En
agosto de 1945, Japón estaba militarmente derrotado, la guerra en Europa había
terminado 3 meses antes con la derrota de los aliados del Imperio del Sol
Naciente, los fascistas italianos y los
nazis alemanes habían sido desplazados del poder ante el empuje de las fuerzas
del Ejército Rojo soviético y las tropas de Occidente que habían irrumpido en
el continente europeo por Normandía en
Francia y por el sur de la bota italiana. La resistencia heroica de
los pueblos europeos recibió desde el
este, el oeste y el sur el apoyo
necesario para su liberación.
Años
antes, en 1941, Japón había subestimado
la reacción de Estados Unidos ante un ataque a su territorio. El 7 de diciembre
había lanzado una gigantesca ofensiva
aérea contra la flota estadounidense del Pacífico basificada en Pearl Harbor, en la isla Oahu de Hawái.

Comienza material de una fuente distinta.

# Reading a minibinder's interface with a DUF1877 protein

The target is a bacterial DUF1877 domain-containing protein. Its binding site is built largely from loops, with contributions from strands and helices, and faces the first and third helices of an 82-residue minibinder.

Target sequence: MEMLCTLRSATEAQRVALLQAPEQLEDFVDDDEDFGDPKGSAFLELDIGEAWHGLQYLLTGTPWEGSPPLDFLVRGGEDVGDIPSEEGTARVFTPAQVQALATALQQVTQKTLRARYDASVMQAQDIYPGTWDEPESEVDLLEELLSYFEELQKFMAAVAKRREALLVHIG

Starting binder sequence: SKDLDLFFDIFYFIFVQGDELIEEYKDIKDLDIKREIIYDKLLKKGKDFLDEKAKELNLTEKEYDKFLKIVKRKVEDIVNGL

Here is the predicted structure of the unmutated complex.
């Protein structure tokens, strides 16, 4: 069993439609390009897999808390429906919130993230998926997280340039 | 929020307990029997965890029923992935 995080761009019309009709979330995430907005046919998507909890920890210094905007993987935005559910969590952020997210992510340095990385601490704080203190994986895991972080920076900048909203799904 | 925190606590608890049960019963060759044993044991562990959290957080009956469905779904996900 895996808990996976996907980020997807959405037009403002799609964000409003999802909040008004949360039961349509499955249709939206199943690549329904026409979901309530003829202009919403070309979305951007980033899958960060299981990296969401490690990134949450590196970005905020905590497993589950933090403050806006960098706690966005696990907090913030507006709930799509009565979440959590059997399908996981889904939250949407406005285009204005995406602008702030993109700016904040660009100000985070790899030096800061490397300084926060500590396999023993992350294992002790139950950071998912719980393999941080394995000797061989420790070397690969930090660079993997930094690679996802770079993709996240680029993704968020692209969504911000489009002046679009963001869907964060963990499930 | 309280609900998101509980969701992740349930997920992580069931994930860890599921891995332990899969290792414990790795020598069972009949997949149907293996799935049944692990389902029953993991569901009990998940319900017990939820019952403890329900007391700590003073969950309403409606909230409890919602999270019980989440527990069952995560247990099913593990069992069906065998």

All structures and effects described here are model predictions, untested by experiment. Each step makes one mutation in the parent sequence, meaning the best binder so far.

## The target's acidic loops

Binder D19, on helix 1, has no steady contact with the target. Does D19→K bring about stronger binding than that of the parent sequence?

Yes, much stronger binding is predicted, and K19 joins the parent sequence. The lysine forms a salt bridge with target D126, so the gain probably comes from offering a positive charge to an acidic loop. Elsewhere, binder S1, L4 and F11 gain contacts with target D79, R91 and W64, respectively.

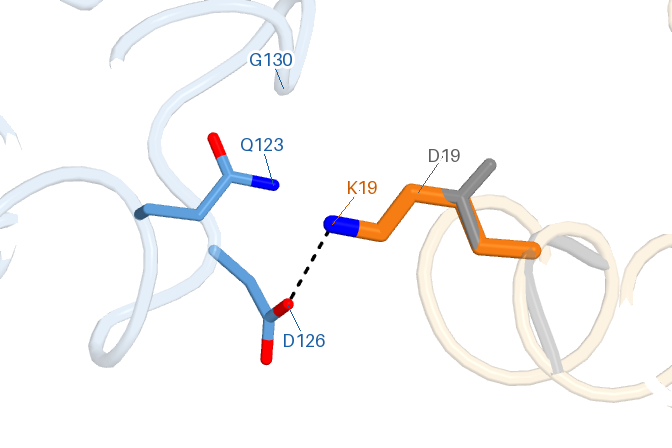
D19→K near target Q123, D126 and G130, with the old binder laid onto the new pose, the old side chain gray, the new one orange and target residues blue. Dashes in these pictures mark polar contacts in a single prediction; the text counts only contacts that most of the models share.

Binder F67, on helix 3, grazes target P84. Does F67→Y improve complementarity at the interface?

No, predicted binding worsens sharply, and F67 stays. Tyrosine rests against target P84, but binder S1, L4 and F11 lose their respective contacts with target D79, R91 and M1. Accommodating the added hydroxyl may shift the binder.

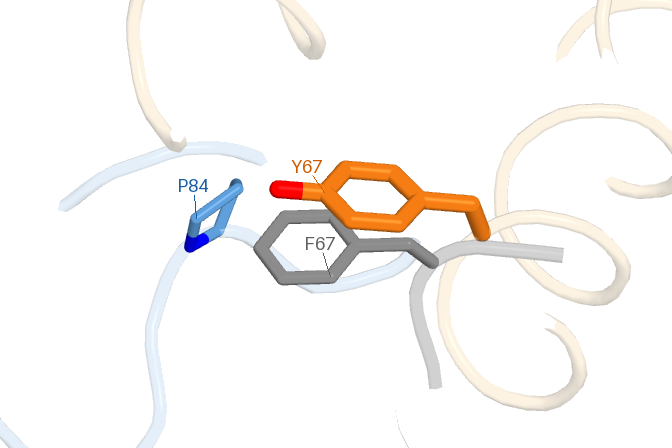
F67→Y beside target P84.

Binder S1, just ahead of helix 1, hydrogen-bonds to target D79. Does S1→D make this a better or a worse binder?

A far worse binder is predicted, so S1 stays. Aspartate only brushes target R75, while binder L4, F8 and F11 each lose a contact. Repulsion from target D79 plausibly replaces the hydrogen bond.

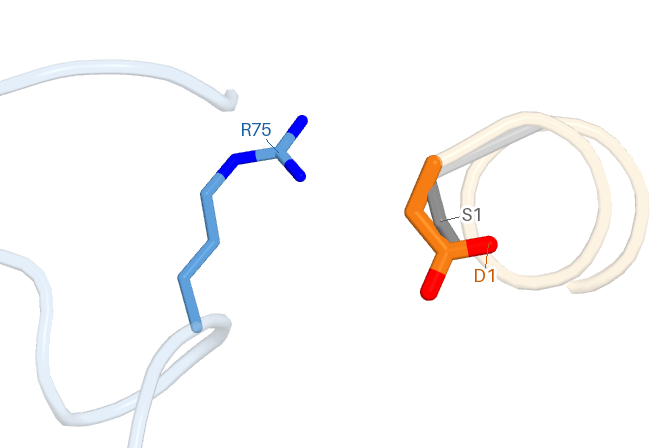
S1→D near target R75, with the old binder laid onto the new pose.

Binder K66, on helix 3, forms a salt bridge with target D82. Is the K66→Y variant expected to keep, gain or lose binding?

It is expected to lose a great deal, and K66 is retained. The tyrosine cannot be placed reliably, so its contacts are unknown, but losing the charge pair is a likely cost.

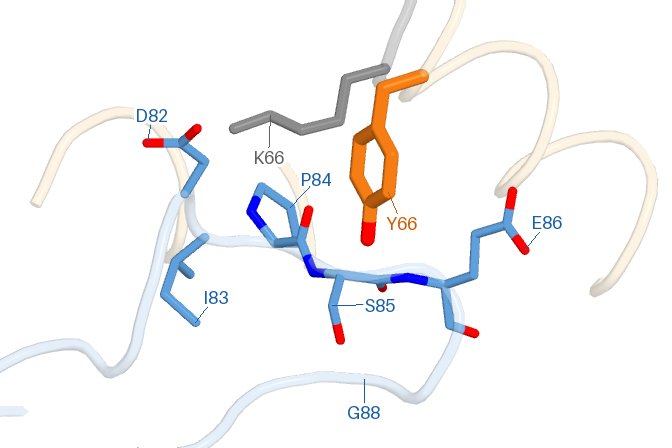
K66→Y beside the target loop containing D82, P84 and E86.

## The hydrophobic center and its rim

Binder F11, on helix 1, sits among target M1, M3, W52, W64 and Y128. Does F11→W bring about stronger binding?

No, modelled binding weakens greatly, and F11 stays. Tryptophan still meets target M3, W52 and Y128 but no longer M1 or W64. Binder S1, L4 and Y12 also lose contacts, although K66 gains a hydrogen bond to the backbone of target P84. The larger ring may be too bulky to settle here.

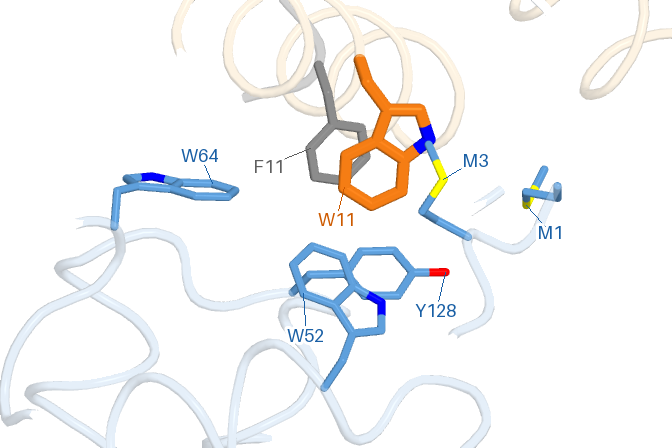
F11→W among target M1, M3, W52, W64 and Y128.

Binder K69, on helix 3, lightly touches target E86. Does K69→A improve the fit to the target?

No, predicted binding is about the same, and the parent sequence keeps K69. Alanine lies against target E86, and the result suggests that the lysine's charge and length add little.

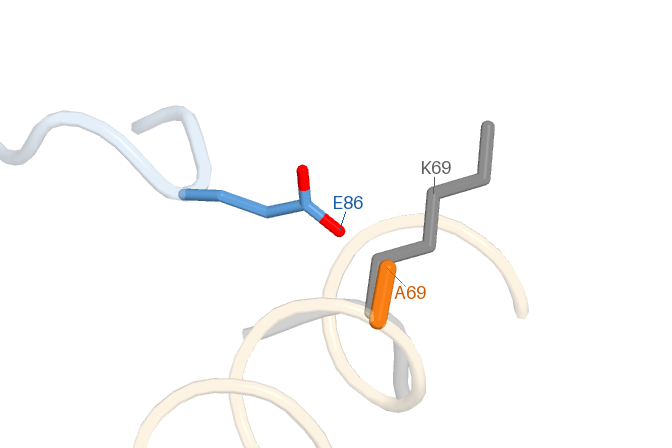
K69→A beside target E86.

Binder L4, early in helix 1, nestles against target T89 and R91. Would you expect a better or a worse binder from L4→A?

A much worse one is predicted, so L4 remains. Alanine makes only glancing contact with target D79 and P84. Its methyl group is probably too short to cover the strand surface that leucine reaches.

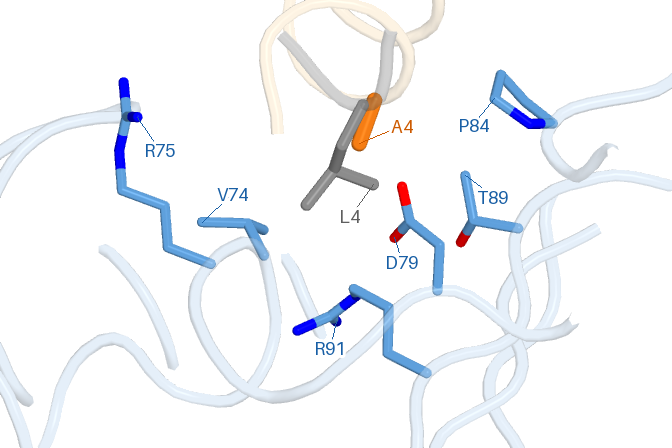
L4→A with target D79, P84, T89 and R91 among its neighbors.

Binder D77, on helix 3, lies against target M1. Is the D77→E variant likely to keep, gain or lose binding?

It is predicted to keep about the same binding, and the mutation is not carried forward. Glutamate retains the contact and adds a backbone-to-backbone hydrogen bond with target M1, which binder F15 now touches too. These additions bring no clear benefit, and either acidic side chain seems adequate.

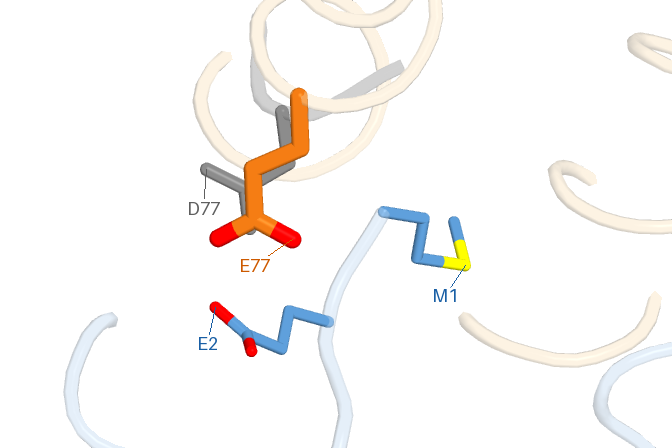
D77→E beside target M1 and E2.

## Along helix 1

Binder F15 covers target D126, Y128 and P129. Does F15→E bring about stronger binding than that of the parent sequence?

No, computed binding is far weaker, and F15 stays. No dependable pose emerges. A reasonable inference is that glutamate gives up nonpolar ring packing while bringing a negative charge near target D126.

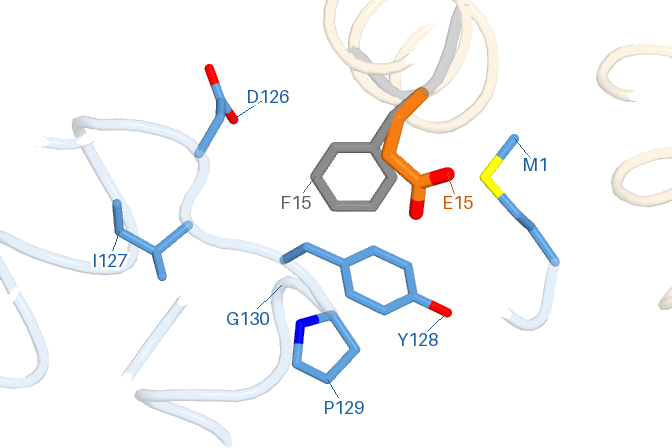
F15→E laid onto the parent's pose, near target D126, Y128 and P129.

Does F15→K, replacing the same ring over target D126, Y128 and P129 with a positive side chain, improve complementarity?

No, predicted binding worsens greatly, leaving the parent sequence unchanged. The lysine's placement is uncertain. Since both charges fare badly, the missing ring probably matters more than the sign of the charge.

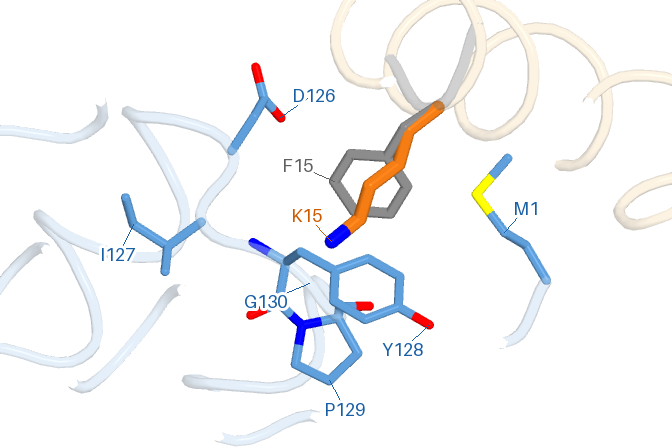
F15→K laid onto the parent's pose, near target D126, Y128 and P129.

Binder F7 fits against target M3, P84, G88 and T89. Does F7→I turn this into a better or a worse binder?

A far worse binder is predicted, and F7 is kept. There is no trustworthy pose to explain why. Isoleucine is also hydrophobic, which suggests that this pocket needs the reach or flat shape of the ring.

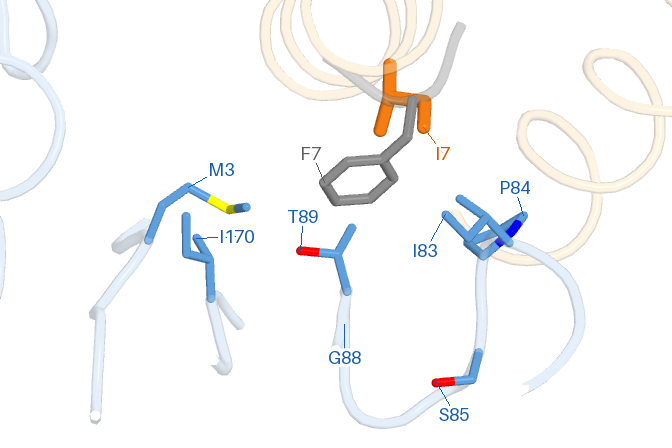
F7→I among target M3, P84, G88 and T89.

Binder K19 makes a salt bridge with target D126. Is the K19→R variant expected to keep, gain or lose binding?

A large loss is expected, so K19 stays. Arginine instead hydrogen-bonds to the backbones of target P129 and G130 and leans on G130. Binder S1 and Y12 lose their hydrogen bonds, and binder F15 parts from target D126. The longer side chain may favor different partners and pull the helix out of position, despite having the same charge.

Aunque algunos historiadores han afirmado que el objetivo de la acción era
liberar al imperio nipón del bloqueo económico a que era sometido y crear
condiciones para una negociación en mejores condiciones, es difícil suponer eso
en el año 1941. Parece más acertado suponer que con la destrucción de la flota
estadounidense pretendía reasumir el
control y la consiguiente hegemonía sobre
el Océano Pacífico y ocupar los
territorios coloniales de Estados Unidos y Europa en ese vasto territorio,
estratégico para un país insular como Japón.
Desde
la otra cara de la moneda, lo que Estados Unidos ha querido presentar como una
sorpresa, no lo fue tanto. Desde 1932, había estado preparado para un ataque
sorpresa contra Pearl Harbor y había
entrenado a sus tropas para esa eventualidad
que consideraba como la “mejor
manera” de atacar la isla.
En
1939 la Oficina de Inteligencia Naval (ONI) había redactado un informe secreto
que contenía ocho medidas para inducir a Japón a atacar a Estados Unidos. El
presidente Roosevelt puso en marcha las ocho medidas propuestas por la ONI en
su informe. La primera de ellas consistía en situar a la flota en Hawái como
cebo dentro del radio de alcance de los portaviones nipones. La implementación
de estas medidas produjo resistencias y opiniones contrarias de diversos
funcionarios, incluso entre algunos miembros de las Fuerzas Armadas. Todos
ellos fueron oportunamente removidos de sus cargos y desplazados a otros sin
relación con el tema.
A partir de ese momento se comenzó a montar una de las operaciones de
inteligencia mejor implementadas de la historia. Una de los argumentos que se
ha utilizado es que las fuerzas atacantes mantuvieron un estricto silencio de radio, lo cierto es que desde
agosto de 1940 la inteligencia naval de Estados Unidos interceptaba y
descifraba los mensajes de los diplomáticos y militares nipones. Estudiosos del
tema afirman que “entre el 16 de noviembre y el 7 de diciembre de 1941 Estados
Unidos interceptó 663 mensajes por radio entre Tokio y la fuerza de ataque, o
sea, aproximadamente uno cada hora, entre ellos uno del almirante Yamamoto, Comandante en Jefe de la Flota
Combinada de la Armada Imperial Japonesa, no dejaba ninguna
duda de que Pearl Harbor sería el blanco del ataque japonés.
El
27 y 28 de noviembre de 1941, Roosevelt ordenó expresamente al almirante Kimmel
y al general Short, los más altos mandos militares de Estados Unidos en Hawái permanecer
a la defensiva pues “Estados Unidos desea que Japón cometa el primer acto
abierto”.
Inmediatamente después del ataque, Roosevelt anunció que Estados Unidos se
lanzaría a la guerra: "Nuestro pueblo, nuestro territorio y nuestros
intereses están en grave peligro... He pedido que el Congreso declare que desde
que Japón lanzó este cobarde ataque sin provocación alguna el domingo 7 de
diciembre, Estados Unidos y el Imperio japonés están en estado guerra".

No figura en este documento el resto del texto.